Javier muttered something behind his hand that sounded a lot like "Chimps…"
"The vN immune system is comprised of two parts," Dr Sarton said. "The first is exterior – your body remembers what it should look like, and edits out the damage that occurs. The second part is interior. You're protected against a wide variety of worms, memes, viruses, and so on. Most of that is unnecessary because you're not actually wired to a network. Connected models were considered, early on, but there was a very serious concern that if and when the failsafe failed – as the result of a hack, or a virus, or an emergent property – the failure might spread virally among vN."
"Is that what happened to me when I ate Portia?" Amy asked. "She hacked me from the inside?"
Dr Sarton licked his lips. He steepled his hands. "I'm not sure." He made a pinching motion at the display, and new footage opened up. Amy recognized her clade immediately. Groups of identical women shuffled in and among triage units full of wounded humans, squirting skin glue on wounds, holding hands, administering fluids.
He said, "After the Cascadia quake, your clade was crucial to the relief effort." He pinched again, and the view bounced downward, toward one tent where a man with ruined feet screamed silently at the camera. His nurse ignored his noise, but kept working diligently on removing glass and other debris from the wreckage of his feet. "This was before you all attained sentience, of course. The nursing vN were easy to program and deploy as search and rescue units. Several were lost in the aftershocks. They were spread quite thinly; a Japanese prototype of a networked model was sent over to assist, but their container was lost in the Pacific."
Amy looked over at Javier. He kept his gaze carefully pointed away from the screen. "Change the channel," Amy said.
Sighing, Dr Sarton did so. "I know that it sounds very trite, but your foremothers did a lot of good in the past. When drug-resistant bacteria infected hospitals, for example, they could go on working and treating patients for days at a time without rest or demands for overtime pay – or any pay at all, for that matter. Or if healthcare wikis were hacked or wiped or went down for any reason, your model accurately remembered even the tiniest details related to individual patients and their treatment history. There was a time when no clinic in this country was complete without one of you."

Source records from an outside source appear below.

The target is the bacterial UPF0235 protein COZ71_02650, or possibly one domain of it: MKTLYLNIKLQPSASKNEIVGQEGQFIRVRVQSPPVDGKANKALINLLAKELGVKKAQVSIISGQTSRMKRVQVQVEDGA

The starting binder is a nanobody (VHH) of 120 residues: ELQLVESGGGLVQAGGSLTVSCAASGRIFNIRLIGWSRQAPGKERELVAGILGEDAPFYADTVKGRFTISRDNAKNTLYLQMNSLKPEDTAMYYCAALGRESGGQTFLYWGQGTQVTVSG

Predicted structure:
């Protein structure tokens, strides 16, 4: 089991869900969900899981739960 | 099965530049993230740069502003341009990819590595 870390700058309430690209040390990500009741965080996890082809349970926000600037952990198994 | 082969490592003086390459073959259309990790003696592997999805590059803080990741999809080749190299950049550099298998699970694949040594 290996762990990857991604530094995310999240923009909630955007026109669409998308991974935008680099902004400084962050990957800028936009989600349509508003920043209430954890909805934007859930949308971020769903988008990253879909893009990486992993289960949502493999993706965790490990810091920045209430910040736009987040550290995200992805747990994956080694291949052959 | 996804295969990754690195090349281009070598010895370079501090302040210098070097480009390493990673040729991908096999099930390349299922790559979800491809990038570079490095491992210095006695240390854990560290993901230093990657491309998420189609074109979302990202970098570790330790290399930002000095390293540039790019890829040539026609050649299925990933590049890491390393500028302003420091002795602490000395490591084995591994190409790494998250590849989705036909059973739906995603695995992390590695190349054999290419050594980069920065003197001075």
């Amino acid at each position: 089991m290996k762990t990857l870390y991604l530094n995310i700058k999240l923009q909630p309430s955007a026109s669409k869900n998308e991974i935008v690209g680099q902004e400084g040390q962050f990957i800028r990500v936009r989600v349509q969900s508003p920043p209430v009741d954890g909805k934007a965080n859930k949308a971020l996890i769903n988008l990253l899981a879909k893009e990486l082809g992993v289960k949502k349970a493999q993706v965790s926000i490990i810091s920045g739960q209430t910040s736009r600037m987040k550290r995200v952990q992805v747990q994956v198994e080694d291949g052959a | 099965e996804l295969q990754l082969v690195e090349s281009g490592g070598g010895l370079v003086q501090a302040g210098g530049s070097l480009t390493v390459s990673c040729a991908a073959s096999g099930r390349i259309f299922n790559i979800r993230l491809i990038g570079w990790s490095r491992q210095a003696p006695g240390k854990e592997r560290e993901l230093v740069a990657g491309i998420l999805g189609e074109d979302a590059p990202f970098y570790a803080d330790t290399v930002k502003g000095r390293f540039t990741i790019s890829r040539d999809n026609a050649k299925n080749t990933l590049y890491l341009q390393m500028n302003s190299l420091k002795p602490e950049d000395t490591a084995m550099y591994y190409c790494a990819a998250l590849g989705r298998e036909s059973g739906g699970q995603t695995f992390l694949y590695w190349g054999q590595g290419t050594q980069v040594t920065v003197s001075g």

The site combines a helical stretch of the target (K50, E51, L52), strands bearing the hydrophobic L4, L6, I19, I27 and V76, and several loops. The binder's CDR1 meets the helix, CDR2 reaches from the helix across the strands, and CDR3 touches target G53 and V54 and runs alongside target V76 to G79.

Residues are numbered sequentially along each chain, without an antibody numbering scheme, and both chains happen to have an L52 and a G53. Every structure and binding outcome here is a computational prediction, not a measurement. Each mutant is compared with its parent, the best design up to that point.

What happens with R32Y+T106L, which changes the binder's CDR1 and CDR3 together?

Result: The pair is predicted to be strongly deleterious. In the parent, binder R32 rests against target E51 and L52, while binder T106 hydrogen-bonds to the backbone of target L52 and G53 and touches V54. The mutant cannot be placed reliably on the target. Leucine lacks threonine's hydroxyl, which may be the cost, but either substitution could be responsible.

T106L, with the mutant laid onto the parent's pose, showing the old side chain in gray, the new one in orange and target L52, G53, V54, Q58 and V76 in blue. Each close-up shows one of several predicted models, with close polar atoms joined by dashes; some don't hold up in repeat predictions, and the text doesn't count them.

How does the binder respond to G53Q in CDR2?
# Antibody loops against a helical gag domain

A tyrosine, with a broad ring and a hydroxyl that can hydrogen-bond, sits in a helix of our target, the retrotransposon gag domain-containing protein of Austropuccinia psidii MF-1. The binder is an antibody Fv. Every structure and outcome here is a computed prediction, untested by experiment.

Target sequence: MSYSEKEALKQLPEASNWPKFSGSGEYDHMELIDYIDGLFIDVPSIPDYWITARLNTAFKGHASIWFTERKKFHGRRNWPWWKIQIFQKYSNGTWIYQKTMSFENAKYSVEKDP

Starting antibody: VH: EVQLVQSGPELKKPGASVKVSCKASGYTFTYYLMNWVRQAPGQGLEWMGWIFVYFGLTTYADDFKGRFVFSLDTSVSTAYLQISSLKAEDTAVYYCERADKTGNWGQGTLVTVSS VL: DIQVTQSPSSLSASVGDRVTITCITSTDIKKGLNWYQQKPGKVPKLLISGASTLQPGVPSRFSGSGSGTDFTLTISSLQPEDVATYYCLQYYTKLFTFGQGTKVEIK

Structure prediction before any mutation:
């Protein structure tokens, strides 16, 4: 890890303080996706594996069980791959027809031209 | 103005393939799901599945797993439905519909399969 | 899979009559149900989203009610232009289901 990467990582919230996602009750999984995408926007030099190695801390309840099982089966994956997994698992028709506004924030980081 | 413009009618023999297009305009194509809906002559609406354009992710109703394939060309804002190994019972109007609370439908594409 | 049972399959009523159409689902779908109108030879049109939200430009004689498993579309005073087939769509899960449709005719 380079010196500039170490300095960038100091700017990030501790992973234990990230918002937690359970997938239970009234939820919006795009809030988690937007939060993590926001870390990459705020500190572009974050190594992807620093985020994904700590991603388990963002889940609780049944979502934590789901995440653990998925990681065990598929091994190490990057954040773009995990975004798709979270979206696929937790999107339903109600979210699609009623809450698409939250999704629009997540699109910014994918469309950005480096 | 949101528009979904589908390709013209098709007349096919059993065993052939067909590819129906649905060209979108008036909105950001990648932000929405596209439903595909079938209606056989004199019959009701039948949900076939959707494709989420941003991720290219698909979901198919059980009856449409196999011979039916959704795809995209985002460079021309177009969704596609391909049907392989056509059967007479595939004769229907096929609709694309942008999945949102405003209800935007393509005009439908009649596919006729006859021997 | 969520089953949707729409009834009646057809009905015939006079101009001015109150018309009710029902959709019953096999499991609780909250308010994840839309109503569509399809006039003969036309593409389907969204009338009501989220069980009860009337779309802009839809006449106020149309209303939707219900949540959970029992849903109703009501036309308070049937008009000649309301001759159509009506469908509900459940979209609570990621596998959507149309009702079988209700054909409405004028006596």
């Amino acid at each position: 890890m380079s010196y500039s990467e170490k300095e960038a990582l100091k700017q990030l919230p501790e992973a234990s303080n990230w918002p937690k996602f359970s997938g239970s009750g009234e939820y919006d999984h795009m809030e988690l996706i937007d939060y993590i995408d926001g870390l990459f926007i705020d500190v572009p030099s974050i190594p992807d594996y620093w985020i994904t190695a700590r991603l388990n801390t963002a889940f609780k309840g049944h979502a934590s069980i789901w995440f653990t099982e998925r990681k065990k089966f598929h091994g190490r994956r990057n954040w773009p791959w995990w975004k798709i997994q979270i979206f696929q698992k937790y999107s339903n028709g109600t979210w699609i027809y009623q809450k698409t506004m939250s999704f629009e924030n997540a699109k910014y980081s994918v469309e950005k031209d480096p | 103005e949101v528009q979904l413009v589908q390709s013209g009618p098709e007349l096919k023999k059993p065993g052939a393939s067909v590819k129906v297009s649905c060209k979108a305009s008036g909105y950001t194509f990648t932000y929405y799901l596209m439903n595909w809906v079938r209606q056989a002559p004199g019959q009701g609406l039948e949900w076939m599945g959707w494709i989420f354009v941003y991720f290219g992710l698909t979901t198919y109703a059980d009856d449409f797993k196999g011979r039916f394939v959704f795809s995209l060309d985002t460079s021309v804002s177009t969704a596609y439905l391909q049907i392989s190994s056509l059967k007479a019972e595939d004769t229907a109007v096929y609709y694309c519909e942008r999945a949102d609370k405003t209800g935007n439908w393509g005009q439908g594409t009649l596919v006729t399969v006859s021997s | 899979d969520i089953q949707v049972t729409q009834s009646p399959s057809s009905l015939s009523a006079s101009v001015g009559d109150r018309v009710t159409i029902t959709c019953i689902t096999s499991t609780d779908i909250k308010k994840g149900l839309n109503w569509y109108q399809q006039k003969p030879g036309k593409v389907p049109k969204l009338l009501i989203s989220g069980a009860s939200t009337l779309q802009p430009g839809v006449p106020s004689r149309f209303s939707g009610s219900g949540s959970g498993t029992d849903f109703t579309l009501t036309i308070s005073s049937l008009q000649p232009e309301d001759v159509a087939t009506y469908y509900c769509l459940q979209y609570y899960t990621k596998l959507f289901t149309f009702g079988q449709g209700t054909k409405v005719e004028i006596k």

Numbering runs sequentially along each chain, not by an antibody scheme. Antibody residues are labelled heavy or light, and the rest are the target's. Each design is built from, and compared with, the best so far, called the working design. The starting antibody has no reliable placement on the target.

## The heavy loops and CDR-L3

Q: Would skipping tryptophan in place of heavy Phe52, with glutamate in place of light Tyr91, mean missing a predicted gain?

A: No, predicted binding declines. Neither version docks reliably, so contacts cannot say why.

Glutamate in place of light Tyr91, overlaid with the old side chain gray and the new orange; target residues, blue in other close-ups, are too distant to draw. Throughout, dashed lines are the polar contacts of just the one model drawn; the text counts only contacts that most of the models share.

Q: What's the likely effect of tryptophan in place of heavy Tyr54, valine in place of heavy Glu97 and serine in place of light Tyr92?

"Then what happened?" Amy asked.
"You got smart," Dr Sarton said. "And like all underpaid workers who see a better opportunity elsewhere, you left. But you left with a profoundly different failsafe than the other vN."
Amy thought of Javier's turned-away face, his closed eyes. He couldn't even watch the footage of the nursing models at work. There was too much hurt and suffering going on. But the nursing models had lived it. They had observed that pain and treated it and gone on about their business. It was their job.
"They made us this way," Amy said.
Now you get it.
"Your clade's failsafe was already destabilized by the time you attained self-awareness and the ability to iterate." Dr Sarton crossed his legs and leaned back in his chair. "For most vN, it's a question of stimulus response. Their failsafes are reactions to perceived phenomena. For your model, the failsafe lay along a specific decision pathway – the decision to hurt a human being. Your model could monitor suffering so long as they were striving to alleviate it, but could not make the choice to cause it. They could never amputate a limb without anaesthesia, or break an infant's collarbone if it were tearing its mother's birth canal apart, even if the wound were causing her to bleed out."
Beside her, Javier tried to settle himself deeper into the cushion. His fingers knotted in the material. His jaw was tight. "OK, I get it," Amy said. "We were different. Our failsafe was weak. Eventually it broke all the way, right?"
"That's the prevailing theory, yes," Dr Sarton said. "No one knows exactly when it happened, or where, or for what reason. Portia can probably tell us more."
Tell him you morons brought it on yourselves, she said. Tell him you begged us for it.
Amy sat up taller. "I don't want her version of events. I want to get rid of her."